◆ WORK INSTRUCTION
Search for the word "MKKILIPLLSLLFVACSGQTTSSPAEVAETVVVSFYTQDNGTLQKHTTKVSYESFMTVQALLTAEEKKASEFKVLDERIDADVAWIKFTSSYSDAPETFKLVKQNGQWKVTEKDEGEKGPF" in the entries. Each line that holds it should be copied.
----- RECORD SET
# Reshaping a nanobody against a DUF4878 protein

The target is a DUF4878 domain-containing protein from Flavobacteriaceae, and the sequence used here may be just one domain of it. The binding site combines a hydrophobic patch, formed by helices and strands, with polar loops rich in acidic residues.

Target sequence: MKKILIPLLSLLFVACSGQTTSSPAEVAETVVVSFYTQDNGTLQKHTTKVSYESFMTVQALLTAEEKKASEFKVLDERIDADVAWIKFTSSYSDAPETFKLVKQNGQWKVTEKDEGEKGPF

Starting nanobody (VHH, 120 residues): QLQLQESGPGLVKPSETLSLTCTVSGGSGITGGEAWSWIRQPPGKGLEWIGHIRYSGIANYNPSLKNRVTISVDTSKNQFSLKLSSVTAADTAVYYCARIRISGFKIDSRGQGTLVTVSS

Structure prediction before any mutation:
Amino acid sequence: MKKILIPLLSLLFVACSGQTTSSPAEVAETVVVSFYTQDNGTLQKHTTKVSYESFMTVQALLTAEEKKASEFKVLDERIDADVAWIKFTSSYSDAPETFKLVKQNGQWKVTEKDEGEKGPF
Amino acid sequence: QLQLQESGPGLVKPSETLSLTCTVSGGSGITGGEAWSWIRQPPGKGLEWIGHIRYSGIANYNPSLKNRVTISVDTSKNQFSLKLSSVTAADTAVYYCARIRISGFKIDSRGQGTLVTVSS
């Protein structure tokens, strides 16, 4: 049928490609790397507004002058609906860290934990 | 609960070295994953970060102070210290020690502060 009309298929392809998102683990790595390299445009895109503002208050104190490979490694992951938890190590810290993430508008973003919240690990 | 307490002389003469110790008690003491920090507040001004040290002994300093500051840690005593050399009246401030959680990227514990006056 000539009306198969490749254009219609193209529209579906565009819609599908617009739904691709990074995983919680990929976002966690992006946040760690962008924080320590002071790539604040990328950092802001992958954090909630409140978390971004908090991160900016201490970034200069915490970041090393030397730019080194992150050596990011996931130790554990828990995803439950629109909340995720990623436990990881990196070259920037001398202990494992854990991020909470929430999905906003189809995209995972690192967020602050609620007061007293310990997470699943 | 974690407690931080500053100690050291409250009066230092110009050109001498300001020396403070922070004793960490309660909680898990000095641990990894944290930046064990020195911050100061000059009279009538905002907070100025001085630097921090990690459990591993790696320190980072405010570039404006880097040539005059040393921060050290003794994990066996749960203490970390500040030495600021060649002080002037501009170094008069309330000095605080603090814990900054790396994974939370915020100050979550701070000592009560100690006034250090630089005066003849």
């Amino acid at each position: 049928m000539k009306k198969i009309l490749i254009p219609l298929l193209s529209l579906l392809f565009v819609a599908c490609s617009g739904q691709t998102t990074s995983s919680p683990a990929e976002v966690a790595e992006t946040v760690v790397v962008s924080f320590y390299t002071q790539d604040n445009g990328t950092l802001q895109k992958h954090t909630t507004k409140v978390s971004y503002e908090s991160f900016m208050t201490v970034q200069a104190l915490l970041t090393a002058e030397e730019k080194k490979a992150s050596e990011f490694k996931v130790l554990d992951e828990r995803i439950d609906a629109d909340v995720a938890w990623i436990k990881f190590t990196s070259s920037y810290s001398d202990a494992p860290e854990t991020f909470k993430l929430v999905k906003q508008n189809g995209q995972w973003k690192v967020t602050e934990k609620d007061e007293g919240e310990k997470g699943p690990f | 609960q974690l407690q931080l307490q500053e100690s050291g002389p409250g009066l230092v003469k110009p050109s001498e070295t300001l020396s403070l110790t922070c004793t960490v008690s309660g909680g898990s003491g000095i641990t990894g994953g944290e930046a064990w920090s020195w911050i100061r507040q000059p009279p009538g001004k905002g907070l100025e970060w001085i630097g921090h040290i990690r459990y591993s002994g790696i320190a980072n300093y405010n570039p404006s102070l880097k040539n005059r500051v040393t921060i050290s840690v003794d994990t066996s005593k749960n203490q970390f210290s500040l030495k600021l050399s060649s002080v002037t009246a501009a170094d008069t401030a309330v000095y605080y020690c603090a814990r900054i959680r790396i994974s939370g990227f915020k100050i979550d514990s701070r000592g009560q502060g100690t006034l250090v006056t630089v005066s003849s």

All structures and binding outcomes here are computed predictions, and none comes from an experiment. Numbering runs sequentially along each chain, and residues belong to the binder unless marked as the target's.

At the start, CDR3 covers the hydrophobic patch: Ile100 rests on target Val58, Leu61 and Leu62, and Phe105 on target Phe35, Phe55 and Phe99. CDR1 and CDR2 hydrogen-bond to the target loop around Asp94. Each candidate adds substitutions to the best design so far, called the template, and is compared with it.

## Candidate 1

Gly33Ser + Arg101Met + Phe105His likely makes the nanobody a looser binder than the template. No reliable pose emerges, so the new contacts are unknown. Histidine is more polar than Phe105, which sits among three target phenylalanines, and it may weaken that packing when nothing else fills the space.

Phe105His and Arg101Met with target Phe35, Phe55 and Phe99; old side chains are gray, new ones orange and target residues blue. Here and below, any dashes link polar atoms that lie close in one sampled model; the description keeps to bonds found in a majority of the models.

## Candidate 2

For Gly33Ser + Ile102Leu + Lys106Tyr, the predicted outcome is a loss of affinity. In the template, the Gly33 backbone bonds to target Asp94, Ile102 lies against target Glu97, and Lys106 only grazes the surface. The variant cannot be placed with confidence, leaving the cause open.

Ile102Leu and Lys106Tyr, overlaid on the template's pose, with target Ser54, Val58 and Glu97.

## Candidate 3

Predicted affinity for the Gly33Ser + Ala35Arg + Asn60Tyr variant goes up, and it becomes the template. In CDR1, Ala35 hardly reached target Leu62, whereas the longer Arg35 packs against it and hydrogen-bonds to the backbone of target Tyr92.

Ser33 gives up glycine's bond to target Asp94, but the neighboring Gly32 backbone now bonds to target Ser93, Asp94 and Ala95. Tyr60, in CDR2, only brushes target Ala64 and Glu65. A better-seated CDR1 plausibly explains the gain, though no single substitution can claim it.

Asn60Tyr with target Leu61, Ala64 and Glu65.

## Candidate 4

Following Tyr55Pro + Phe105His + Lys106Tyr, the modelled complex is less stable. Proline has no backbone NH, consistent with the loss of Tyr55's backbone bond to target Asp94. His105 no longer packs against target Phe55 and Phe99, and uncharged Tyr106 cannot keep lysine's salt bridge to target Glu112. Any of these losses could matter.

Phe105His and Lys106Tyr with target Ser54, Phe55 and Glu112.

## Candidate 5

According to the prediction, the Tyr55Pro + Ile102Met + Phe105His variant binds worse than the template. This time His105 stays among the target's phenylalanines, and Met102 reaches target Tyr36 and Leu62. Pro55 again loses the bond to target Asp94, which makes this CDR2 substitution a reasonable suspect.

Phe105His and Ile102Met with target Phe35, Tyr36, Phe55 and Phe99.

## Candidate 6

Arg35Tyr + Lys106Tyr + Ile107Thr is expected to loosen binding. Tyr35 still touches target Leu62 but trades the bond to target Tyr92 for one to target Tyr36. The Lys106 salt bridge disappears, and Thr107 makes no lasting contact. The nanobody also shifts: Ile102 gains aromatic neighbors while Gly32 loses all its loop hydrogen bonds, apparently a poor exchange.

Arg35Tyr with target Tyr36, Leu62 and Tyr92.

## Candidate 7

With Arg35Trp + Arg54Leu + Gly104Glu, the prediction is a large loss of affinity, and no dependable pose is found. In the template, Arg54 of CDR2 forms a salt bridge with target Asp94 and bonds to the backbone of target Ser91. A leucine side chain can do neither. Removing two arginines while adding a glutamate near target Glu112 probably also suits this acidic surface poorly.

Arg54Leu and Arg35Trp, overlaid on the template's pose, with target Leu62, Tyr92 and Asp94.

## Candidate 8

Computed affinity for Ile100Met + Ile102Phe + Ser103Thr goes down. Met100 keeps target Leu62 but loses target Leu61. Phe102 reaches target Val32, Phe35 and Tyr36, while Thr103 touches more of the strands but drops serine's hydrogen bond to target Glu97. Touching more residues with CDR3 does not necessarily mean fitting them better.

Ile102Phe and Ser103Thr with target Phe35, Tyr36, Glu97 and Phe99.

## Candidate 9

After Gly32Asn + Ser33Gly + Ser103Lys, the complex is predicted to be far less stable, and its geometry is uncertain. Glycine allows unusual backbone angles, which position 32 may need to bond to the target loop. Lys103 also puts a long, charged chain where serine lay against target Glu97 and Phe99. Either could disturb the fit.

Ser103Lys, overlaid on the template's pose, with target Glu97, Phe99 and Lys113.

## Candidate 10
----------
◆ SOLUTION FOR THIS PROBLEM
Target sequence: MKKILIPLLSLLFVACSGQTTSSPAEVAETVVVSFYTQDNGTLQKHTTKVSYESFMTVQALLTAEEKKASEFKVLDERIDADVAWIKFTSSYSDAPETFKLVKQNGQWKVTEKDEGEKGPF
Amino acid sequence: MKKILIPLLSLLFVACSGQTTSSPAEVAETVVVSFYTQDNGTLQKHTTKVSYESFMTVQALLTAEEKKASEFKVLDERIDADVAWIKFTSSYSDAPETFKLVKQNGQWKVTEKDEGEKGPF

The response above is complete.